_Prompt_: In the entries that follow, the line with "Consultant: Structures and" opens the range and the line with "Consultant: Predicted binding is reduced." closes it; repeat that range exactly, both lines included.
:::
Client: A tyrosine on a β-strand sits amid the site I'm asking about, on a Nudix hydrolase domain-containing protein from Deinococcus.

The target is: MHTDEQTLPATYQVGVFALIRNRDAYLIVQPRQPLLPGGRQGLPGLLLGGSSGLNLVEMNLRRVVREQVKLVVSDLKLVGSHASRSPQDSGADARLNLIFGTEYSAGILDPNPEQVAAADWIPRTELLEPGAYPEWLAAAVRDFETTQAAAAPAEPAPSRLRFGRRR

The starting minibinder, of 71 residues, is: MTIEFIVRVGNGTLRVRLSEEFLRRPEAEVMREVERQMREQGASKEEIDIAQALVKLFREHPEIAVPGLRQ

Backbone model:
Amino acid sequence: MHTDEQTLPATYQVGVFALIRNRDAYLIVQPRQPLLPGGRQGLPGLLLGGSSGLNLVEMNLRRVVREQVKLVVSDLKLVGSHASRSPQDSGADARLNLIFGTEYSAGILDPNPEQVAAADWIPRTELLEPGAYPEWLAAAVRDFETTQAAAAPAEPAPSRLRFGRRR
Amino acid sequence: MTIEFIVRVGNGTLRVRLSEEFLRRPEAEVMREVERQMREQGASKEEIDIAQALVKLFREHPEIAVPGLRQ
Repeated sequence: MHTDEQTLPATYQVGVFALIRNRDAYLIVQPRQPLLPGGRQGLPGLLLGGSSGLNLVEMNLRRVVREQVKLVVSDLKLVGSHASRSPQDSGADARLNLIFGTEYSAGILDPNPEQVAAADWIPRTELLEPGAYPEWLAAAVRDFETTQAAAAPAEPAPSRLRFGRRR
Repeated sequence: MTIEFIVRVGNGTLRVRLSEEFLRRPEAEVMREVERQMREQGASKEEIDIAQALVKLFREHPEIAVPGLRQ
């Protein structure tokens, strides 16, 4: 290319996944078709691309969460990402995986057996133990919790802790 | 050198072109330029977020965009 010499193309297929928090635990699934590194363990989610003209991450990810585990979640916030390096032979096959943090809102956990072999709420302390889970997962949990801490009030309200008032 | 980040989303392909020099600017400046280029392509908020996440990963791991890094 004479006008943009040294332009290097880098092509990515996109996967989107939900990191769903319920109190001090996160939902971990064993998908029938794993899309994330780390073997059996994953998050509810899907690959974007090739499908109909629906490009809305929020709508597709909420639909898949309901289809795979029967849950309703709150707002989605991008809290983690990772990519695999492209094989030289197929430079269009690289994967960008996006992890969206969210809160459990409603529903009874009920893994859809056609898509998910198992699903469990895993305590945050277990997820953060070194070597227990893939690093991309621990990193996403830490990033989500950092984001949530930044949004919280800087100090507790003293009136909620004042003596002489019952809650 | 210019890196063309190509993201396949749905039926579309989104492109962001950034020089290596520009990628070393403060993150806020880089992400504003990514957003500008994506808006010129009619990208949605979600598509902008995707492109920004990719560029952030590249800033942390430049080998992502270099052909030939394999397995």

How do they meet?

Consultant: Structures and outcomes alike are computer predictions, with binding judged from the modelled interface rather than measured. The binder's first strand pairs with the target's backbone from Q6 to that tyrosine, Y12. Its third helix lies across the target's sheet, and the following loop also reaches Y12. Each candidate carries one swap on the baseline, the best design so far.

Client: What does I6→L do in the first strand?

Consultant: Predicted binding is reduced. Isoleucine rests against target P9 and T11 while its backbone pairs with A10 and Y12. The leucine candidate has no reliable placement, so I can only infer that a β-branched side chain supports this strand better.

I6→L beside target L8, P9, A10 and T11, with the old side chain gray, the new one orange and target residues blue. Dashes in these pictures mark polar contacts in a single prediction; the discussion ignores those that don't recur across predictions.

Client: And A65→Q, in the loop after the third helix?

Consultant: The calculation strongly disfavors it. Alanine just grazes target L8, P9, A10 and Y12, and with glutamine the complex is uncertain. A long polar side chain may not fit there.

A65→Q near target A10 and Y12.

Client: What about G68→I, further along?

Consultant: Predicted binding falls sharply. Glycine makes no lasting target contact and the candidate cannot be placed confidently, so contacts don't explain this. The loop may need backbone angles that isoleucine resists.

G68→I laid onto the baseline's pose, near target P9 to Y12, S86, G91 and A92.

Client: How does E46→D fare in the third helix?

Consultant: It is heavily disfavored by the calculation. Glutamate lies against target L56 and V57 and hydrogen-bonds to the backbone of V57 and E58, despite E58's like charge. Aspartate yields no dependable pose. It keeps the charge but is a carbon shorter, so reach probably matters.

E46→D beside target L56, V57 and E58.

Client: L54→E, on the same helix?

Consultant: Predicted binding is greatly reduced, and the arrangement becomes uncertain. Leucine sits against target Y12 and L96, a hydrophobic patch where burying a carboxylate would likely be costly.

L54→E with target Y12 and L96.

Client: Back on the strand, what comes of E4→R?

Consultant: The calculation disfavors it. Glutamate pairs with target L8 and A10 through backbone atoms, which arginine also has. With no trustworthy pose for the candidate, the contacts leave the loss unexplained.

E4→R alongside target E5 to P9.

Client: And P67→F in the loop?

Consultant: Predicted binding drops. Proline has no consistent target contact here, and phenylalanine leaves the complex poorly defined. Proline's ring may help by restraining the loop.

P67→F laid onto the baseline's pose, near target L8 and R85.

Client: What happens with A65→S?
:::
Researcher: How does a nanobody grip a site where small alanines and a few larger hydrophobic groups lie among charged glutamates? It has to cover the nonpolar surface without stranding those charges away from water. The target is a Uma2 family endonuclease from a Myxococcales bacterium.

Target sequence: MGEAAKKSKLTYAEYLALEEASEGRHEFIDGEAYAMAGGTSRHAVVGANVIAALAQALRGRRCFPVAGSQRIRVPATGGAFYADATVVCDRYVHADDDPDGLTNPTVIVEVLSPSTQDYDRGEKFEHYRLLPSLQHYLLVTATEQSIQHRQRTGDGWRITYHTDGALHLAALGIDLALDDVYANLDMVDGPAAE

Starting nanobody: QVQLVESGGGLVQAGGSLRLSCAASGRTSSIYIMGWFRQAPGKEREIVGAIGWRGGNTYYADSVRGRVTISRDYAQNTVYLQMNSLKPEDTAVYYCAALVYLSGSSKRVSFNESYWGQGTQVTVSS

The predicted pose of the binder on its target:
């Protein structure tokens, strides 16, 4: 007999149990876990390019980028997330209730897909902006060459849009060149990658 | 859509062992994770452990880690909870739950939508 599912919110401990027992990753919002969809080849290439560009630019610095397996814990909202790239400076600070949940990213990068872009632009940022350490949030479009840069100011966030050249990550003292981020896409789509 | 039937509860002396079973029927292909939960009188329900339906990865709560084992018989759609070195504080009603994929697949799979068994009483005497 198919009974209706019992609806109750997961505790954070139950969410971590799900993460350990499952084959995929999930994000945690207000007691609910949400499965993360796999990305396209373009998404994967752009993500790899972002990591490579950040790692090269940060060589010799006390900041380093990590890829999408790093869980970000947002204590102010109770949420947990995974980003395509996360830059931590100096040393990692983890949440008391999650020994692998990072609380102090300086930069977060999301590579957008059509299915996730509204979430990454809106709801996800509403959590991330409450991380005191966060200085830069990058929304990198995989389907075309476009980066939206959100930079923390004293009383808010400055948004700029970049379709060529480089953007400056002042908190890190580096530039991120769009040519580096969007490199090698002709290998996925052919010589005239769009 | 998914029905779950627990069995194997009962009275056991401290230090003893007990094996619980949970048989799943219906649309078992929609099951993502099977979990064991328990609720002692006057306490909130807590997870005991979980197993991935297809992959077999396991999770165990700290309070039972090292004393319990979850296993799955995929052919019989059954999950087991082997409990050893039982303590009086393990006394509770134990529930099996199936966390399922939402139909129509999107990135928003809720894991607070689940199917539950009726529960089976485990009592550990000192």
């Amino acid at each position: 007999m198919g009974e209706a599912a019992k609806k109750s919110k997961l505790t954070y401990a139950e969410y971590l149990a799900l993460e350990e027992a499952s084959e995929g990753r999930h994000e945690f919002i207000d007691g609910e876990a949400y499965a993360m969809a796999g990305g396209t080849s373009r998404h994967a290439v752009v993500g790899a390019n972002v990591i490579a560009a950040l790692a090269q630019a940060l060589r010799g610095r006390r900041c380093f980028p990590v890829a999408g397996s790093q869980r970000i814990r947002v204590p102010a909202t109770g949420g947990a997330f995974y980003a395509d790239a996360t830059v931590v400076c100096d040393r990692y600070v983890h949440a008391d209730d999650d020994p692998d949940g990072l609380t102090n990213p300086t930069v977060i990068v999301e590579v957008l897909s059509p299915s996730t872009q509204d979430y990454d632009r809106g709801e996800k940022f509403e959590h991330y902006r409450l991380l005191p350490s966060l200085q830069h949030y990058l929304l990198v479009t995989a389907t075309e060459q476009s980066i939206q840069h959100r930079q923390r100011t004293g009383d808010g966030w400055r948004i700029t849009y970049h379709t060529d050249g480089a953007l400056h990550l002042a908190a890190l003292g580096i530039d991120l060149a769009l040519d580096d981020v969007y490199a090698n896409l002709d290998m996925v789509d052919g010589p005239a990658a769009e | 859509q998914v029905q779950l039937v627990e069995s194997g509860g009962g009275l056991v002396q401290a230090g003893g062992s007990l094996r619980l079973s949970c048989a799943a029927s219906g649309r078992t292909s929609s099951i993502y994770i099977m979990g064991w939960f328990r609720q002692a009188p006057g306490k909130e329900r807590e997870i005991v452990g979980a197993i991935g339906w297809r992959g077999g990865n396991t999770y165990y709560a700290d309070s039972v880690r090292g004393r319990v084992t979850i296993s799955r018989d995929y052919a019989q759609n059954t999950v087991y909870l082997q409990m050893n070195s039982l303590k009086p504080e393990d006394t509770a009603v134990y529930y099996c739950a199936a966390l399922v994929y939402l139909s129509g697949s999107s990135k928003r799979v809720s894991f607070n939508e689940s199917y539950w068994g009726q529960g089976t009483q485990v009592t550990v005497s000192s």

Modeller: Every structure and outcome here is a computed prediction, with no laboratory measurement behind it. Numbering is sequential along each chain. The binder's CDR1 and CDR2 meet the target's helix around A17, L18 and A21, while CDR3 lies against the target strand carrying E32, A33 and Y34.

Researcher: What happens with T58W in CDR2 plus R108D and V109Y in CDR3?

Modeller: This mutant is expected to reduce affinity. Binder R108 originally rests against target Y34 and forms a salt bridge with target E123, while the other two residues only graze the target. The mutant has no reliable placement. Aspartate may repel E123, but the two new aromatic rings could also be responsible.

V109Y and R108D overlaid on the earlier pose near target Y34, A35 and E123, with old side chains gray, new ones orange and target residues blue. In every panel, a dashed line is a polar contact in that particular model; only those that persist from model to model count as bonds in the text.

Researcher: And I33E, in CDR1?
:::
_Result for this task_:
Consultant: Structures and outcomes alike are computer predictions, with binding judged from the modelled interface rather than measured. The binder's first strand pairs with the target's backbone from Q6 to that tyrosine, Y12. Its third helix lies across the target's sheet, and the following loop also reaches Y12. Each candidate carries one swap on the baseline, the best design so far.

Client: What does I6→L do in the first strand?

Consultant: Predicted binding is reduced. Isoleucine rests against target P9 and T11 while its backbone pairs with A10 and Y12. The leucine candidate has no reliable placement, so I can only infer that a β-branched side chain supports this strand better.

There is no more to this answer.